The stablecoin will enable near-instant, low-cost payments with round-the-clock accessibility, supporting cross-border transactions, programmable payments, and enhanced supply chain management.
Launch Timeline and Operations
2026 Market Entry
The consortium expects to issue the stablecoin in the second half of 2026, following regulatory approvals and technical infrastructure completion. A CEO appointment is anticipated soon, subject to regulatory approval, while the consortium remains open to additional European banks joining.
Individual member banks will offer value-added services, including stablecoin wallet solutions and custody services, creating a comprehensive European digital payments ecosystem.
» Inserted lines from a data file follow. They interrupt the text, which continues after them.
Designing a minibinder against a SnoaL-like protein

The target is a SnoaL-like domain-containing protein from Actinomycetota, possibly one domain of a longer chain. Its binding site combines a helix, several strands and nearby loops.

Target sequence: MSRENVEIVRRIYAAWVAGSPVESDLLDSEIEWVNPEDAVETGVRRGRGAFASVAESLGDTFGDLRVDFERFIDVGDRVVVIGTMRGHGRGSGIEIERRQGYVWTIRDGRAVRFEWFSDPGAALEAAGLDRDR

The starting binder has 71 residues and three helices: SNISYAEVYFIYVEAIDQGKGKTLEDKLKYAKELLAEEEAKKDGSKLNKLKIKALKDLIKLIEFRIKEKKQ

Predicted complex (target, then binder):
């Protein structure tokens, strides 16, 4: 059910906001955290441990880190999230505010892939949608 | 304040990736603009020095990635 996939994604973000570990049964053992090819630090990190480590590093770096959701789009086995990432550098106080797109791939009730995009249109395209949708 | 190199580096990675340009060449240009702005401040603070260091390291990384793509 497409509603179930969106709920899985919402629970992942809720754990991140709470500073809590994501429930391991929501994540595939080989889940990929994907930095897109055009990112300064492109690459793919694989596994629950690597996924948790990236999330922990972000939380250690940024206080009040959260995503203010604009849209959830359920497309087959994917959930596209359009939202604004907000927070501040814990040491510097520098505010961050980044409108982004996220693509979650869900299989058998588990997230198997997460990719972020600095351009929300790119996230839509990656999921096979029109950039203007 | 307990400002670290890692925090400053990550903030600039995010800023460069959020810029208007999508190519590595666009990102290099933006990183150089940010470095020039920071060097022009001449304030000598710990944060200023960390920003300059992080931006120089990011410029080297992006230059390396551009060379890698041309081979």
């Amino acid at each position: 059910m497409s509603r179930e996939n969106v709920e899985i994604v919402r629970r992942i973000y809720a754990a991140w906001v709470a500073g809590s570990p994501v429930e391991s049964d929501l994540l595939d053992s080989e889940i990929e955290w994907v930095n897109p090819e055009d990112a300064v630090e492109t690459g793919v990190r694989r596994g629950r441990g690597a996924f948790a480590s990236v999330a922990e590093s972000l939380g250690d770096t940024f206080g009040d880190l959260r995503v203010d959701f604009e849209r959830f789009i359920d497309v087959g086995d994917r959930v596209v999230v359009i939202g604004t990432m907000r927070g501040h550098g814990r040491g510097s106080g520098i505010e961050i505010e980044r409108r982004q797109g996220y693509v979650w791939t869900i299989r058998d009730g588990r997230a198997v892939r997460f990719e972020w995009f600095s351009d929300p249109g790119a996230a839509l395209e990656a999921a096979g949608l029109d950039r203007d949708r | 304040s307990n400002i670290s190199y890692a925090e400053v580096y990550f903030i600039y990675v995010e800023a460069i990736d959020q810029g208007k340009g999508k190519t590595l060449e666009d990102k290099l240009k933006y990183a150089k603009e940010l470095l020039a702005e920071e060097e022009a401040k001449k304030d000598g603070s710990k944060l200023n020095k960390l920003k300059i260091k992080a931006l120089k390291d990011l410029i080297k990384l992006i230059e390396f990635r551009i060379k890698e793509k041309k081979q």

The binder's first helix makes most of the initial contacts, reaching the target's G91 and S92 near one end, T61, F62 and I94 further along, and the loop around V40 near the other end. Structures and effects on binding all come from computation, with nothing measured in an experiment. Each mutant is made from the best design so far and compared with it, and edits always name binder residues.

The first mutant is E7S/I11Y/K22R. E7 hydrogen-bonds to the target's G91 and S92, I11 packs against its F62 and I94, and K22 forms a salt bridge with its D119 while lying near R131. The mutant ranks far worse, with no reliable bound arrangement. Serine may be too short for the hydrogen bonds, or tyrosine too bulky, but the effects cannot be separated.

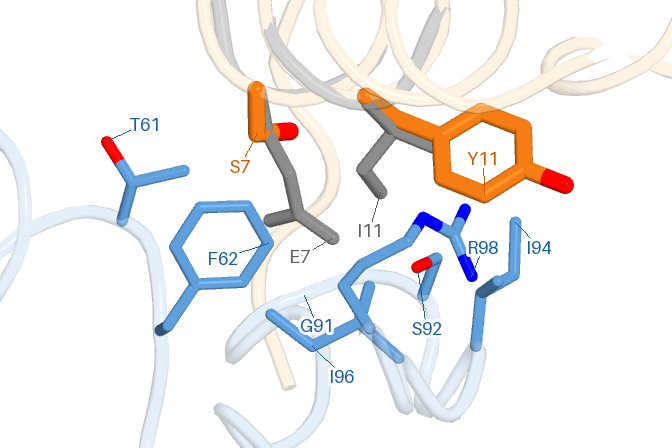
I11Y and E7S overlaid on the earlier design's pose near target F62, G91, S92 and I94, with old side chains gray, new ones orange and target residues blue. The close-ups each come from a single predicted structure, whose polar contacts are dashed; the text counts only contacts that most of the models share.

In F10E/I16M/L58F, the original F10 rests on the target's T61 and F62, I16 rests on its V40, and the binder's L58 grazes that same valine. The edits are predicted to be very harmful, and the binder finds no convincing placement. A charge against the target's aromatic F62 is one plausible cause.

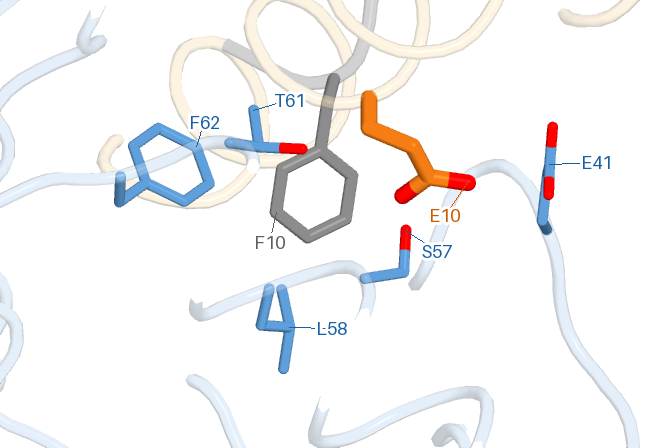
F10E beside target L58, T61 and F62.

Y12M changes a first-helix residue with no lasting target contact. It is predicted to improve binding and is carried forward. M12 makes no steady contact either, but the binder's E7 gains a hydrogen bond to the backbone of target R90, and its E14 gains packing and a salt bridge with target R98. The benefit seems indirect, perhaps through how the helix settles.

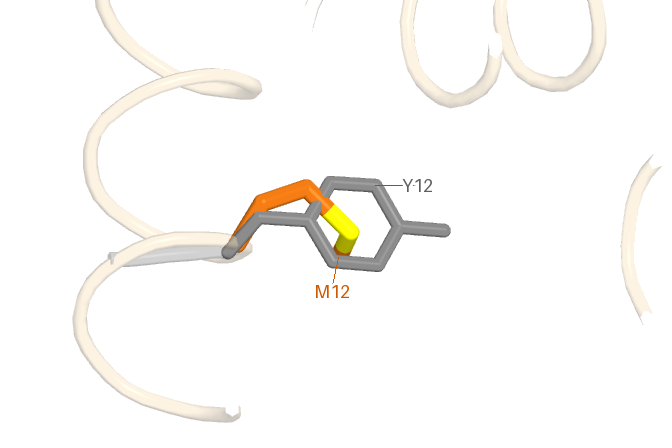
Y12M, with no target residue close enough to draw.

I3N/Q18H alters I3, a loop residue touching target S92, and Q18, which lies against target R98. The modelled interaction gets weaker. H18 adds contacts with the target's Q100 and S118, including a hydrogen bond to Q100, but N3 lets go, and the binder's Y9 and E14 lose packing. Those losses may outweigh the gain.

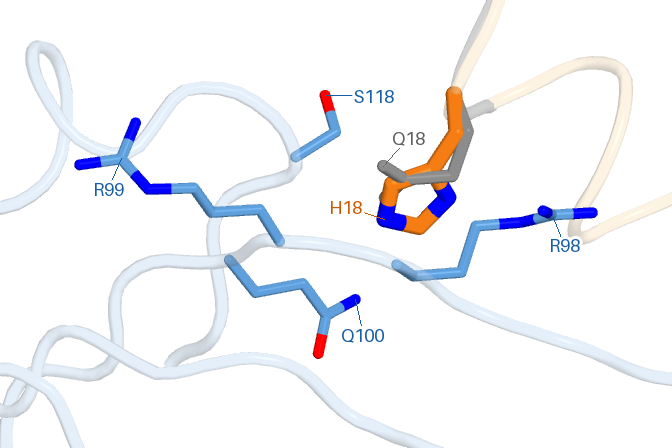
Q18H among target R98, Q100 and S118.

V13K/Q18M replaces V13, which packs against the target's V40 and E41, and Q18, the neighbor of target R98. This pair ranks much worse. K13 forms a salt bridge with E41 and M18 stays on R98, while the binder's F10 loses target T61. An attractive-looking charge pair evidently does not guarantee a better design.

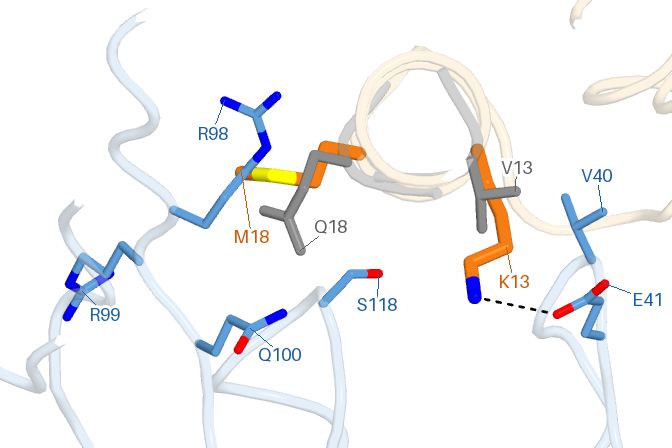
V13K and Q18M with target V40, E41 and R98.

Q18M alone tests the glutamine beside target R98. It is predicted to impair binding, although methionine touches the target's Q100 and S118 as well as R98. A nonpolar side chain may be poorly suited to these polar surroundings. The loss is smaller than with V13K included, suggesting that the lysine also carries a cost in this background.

Latest Developments in European Digital Strategy
Parallel ECB Initiatives
This private sector initiative complements the European Central Bank’s ongoing Digital Euro project, which entered its preparation phase in November 2023. The ECB aims to launch a retail Central Bank Digital Currency by the late 2020s.
Recent ECB communications underscore the urgency of European digital payment solutions. In August 2025, ECB President Christine Lagarde urged European lawmakers to “seize the ‘euro moment'” and rapidly establish digital euro legislative frameworks, citing US stablecoin dominance concerns.
US Regulatory Developments
The timing coincides with significant US stablecoin regulation changes. The recently enacted GENIUS Act created a federal framework for stablecoin regulation, potentially accelerating US market growth while creating regulatory divergence with European approaches.
Historical Context and Banking Innovation
Learning from JPMorgan’s Success
The European initiative follows JPMorgan Chase’s precedent with JPM Coin, launched in 2019 as the first major US bank-issued stablecoin. JPM Coin processes over $1 billion daily and has handled approximately $1.5 trillion in total volume.
However, the European approach differs significantly. While JPM Coin operates on JPMorgan’s private blockchain primarily for institutional payments, the European stablecoin will use public blockchain infrastructure for broader market segments.
European Collaboration History
European banks have historically succeeded through collaboration, exemplified by the Single Euro Payments Area (SEPA) creation in 2008, which standardized euro payment processing across EU member states. This consortium model demonstrates institutional commitment to pan-European solutions.
The European Central Bank has researched central bank digital currencies since 2020, conducting extensive studies on distribution models and market impact. This research has informed both public CBDC development and private stablecoin frameworks.